## PROBLEM DETAILS
Go through the data and copy each line that holds "binding".

## SUPPLIED MATERIAL
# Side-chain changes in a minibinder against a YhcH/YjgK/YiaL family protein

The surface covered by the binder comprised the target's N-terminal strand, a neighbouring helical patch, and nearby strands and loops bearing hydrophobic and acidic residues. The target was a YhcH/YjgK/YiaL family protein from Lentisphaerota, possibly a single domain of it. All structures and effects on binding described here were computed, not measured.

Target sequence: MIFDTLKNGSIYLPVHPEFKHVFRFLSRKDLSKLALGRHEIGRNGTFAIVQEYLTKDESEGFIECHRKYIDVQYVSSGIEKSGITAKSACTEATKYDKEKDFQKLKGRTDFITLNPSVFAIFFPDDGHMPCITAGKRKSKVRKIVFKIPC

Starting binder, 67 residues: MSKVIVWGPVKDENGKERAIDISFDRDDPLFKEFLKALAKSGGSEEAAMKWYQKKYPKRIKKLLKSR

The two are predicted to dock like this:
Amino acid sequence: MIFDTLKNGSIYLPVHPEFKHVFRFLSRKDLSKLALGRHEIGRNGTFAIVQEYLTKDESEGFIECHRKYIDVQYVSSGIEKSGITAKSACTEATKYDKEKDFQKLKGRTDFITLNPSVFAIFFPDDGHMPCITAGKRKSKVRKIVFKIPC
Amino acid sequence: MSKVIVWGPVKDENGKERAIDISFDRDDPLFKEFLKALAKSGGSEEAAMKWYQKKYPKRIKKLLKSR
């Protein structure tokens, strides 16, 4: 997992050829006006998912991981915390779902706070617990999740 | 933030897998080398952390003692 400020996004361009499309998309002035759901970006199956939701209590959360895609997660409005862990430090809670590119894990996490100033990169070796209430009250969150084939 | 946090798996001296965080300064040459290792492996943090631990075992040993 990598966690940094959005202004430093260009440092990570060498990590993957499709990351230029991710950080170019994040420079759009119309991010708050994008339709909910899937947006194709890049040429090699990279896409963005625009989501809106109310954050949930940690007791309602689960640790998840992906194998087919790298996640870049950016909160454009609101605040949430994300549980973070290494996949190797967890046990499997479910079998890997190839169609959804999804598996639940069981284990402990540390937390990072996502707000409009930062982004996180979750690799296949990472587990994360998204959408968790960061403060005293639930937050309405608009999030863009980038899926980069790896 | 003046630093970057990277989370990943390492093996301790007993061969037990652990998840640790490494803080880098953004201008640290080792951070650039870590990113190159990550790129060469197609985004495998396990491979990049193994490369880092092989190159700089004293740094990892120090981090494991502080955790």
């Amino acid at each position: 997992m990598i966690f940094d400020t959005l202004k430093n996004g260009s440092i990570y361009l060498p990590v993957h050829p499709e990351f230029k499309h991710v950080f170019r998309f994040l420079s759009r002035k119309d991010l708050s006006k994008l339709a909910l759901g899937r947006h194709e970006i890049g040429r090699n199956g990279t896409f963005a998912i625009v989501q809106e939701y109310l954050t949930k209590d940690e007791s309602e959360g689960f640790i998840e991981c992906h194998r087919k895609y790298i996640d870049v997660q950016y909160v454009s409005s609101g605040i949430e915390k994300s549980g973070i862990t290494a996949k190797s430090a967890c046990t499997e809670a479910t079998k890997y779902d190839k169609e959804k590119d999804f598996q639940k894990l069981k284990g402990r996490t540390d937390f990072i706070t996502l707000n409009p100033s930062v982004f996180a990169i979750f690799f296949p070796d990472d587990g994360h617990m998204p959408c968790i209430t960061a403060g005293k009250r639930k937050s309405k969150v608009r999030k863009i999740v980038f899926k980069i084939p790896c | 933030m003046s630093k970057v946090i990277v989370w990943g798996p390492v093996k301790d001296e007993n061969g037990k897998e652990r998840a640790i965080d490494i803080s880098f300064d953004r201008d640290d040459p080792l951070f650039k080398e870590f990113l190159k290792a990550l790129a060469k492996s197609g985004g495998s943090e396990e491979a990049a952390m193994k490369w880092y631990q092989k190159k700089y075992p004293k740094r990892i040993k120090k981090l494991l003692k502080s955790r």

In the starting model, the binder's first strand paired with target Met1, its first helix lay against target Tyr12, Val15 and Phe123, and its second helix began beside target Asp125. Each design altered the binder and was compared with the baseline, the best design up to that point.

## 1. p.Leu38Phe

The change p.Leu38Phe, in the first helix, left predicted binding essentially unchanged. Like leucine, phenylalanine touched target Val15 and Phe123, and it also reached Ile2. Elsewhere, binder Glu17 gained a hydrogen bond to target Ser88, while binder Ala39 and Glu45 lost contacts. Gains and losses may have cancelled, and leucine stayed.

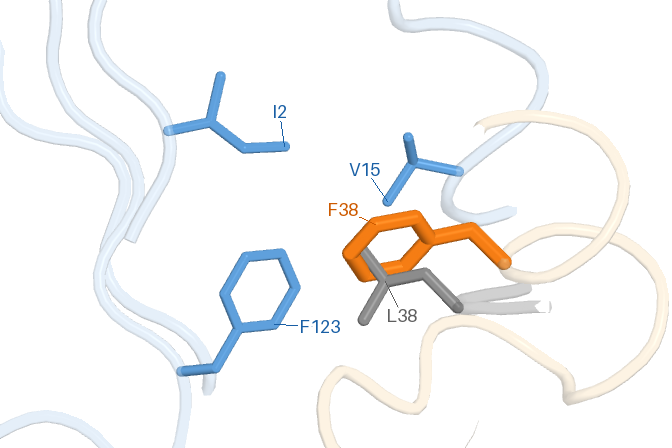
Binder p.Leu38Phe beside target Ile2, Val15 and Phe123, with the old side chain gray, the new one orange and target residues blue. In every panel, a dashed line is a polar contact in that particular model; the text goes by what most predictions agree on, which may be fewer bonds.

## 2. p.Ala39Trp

## ANSWER SECTION
The surface covered by the binder comprised the target's N-terminal strand, a neighbouring helical patch, and nearby strands and loops bearing hydrophobic and acidic residues. The target was a YhcH/YjgK/YiaL family protein from Lentisphaerota, possibly a single domain of it. All structures and effects on binding described here were computed, not measured.
The change p.Leu38Phe, in the first helix, left predicted binding essentially unchanged. Like leucine, phenylalanine touched target Val15 and Phe123, and it also reached Ile2. Elsewhere, binder Glu17 gained a hydrogen bond to target Ser88, while binder Ala39 and Glu45 lost contacts. Gains and losses may have cancelled, and leucine stayed.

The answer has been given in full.